Abbot Paul • October 4, 2022
Last night I took part in a meeting of Christians Together in Ewyas Harold and District, to give its full title, until recently Churches Together, and when I was a young priest, Council of Churches. Belmont belongs to this group, as we once had a church in Ewyas Harold, dedicated to St John Kemble and because we are a rural parish, outside the city boundaries. It brings together Anglicans, Baptists, Catholics and Methodists and is a wonderful opportunity to work and pray together. It’s amazing how truly united we are in our love of Jesus and our desire to be his disciples and proclaim his presence in our world, following the example of St Francis of Assisi, whose feast all Christians celebrate today.

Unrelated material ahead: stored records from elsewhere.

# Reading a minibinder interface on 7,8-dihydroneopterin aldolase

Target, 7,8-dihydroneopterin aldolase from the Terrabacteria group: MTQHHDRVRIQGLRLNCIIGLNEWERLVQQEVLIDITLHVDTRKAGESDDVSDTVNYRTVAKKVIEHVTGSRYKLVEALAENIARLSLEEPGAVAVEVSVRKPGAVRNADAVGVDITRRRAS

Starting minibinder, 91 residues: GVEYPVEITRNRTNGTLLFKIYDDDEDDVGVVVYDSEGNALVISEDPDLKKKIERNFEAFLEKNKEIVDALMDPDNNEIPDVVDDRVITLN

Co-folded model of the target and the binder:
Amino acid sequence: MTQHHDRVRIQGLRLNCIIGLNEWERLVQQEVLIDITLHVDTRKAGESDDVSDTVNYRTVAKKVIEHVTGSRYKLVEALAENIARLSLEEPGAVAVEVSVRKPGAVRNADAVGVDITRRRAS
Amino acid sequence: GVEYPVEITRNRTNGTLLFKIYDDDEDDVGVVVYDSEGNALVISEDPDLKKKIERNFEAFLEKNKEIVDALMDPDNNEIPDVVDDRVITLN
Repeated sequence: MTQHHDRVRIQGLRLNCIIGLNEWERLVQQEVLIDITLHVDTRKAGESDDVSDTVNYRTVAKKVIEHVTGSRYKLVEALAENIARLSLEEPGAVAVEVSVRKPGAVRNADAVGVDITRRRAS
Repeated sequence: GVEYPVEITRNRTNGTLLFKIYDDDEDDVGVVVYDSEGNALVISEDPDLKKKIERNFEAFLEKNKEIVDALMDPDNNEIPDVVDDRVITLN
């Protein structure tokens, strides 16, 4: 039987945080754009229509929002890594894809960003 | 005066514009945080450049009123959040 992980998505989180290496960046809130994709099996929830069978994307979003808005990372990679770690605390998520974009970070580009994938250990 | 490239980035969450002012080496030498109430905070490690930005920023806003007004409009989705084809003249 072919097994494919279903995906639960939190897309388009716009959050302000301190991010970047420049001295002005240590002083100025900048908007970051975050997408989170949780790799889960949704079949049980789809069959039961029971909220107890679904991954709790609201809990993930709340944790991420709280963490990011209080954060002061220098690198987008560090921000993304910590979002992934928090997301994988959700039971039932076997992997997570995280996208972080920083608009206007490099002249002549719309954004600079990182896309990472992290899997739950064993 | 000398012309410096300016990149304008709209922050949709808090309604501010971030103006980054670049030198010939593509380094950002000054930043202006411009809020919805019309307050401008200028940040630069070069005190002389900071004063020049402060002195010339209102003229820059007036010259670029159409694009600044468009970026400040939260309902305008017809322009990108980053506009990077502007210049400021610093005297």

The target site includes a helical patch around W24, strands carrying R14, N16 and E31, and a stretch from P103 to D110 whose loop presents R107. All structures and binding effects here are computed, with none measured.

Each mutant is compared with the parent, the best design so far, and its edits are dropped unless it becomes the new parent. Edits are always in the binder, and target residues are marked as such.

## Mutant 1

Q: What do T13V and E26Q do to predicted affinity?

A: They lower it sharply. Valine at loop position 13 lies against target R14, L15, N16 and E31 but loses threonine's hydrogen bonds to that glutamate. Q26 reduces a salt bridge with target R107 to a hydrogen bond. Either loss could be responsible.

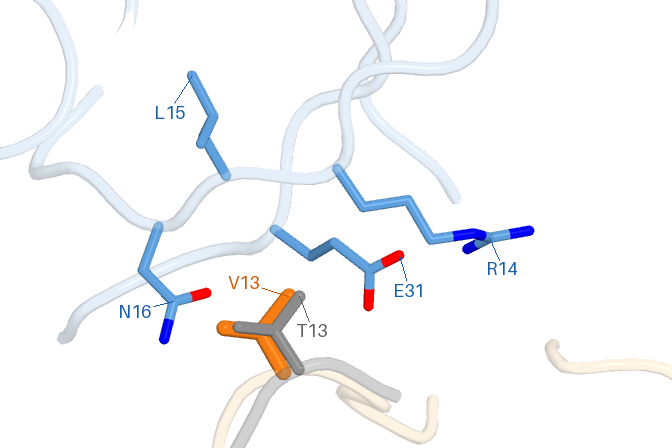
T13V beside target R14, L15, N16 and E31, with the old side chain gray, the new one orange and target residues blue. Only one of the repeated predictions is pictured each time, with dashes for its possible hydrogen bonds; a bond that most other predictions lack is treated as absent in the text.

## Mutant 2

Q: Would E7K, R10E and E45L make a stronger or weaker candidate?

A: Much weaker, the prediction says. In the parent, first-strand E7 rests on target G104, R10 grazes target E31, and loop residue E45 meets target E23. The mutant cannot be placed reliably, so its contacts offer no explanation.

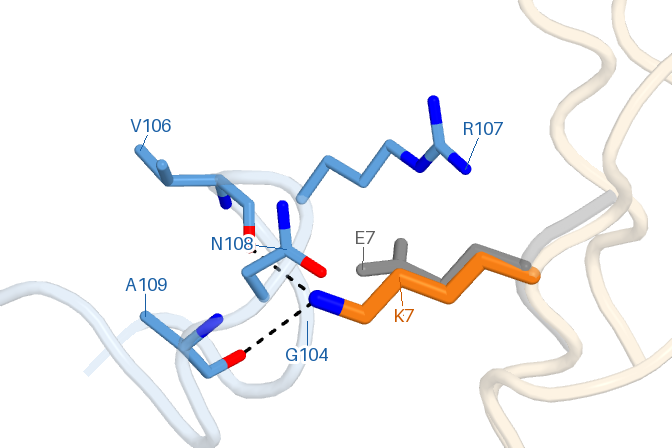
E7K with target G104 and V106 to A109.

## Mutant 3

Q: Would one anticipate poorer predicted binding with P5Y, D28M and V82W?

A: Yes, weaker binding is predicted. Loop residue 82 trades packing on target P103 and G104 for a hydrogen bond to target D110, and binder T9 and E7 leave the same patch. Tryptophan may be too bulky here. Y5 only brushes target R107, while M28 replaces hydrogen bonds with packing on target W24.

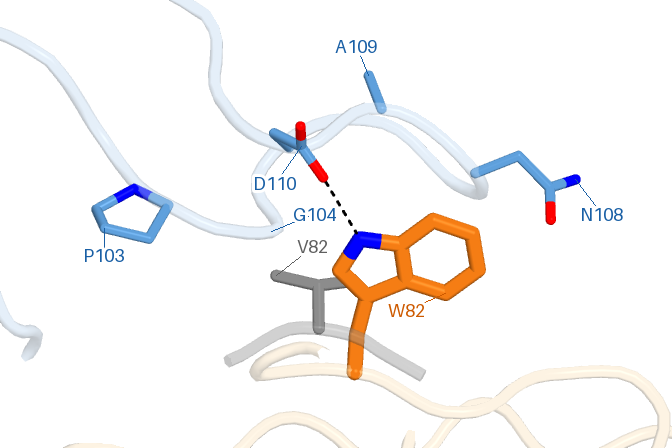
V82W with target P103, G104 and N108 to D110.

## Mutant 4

He was born in 1181 and died in 1226 and was canonised just two years after his death. 

I have always had the greatest love for St Francis ever since I was a small boy and constantly visited the places associated with his life with my Italian grandmother and my aunts, uncles and cousins. He became very real to me, a beloved friend and companion. One place in particular I adored was a small chapel, with early medieval frescos, on farmland owned by my great uncle and aunt, Zio Beniamino and Zia Annunziata, just outside the village of Valfabbrica on the banks of the river Topino, halfway between Assisi and Gubbio. Here Francis would spend the night in prayer when walking from one town to another, and there was a large stone he apparently used as a pillow. I just loved lying there and imagining I was San Francesco. Of course, I was only allowed to take a siesta there, never spend the night. Forgive me sharing a personal memory, so dear to my heart. 

 Our Gospel reading from Luke, (Lk 10: 38-42), is the famous account of Jesus visiting Martha and Mary. “Jesus came to a village, and a woman named Martha welcomed him into her house. She had a sister called Mary, who sat down at the Lord’s feet and listened to him speaking. Now Martha who was distracted with all the serving said, ‘Lord, do you not care that my sister is leaving me to do the serving all by myself? Please tell her to help me.’ But the Lord answered: ‘Martha, Martha,’ he said ‘you worry and fret about so many things, and yet few are needed, indeed only one. It is Mary who has chosen the better part; it is not to be taken from her.’”
Although not the Gospel for the feast but for the feria, nevertheless it helps us understand the person and vocation of Francis, who was both a contemplative, blessed with the stigmata, and very much a man of action, a missionary, who preached the Gospel to the poor, not in the official language of the Church, but in the vernacular they spoke and understood. He wrote simple poems and hymns with which they could learn the truths of the Christian faith and come to know Jesus and Our Lady. He invented a visual aid in the Christmas crib. He rejected riches, power and influence in favour of the way of Christian discipleship, the poverty of Jesus and the way of the Cross. May we learn from him and follow his example as best we can.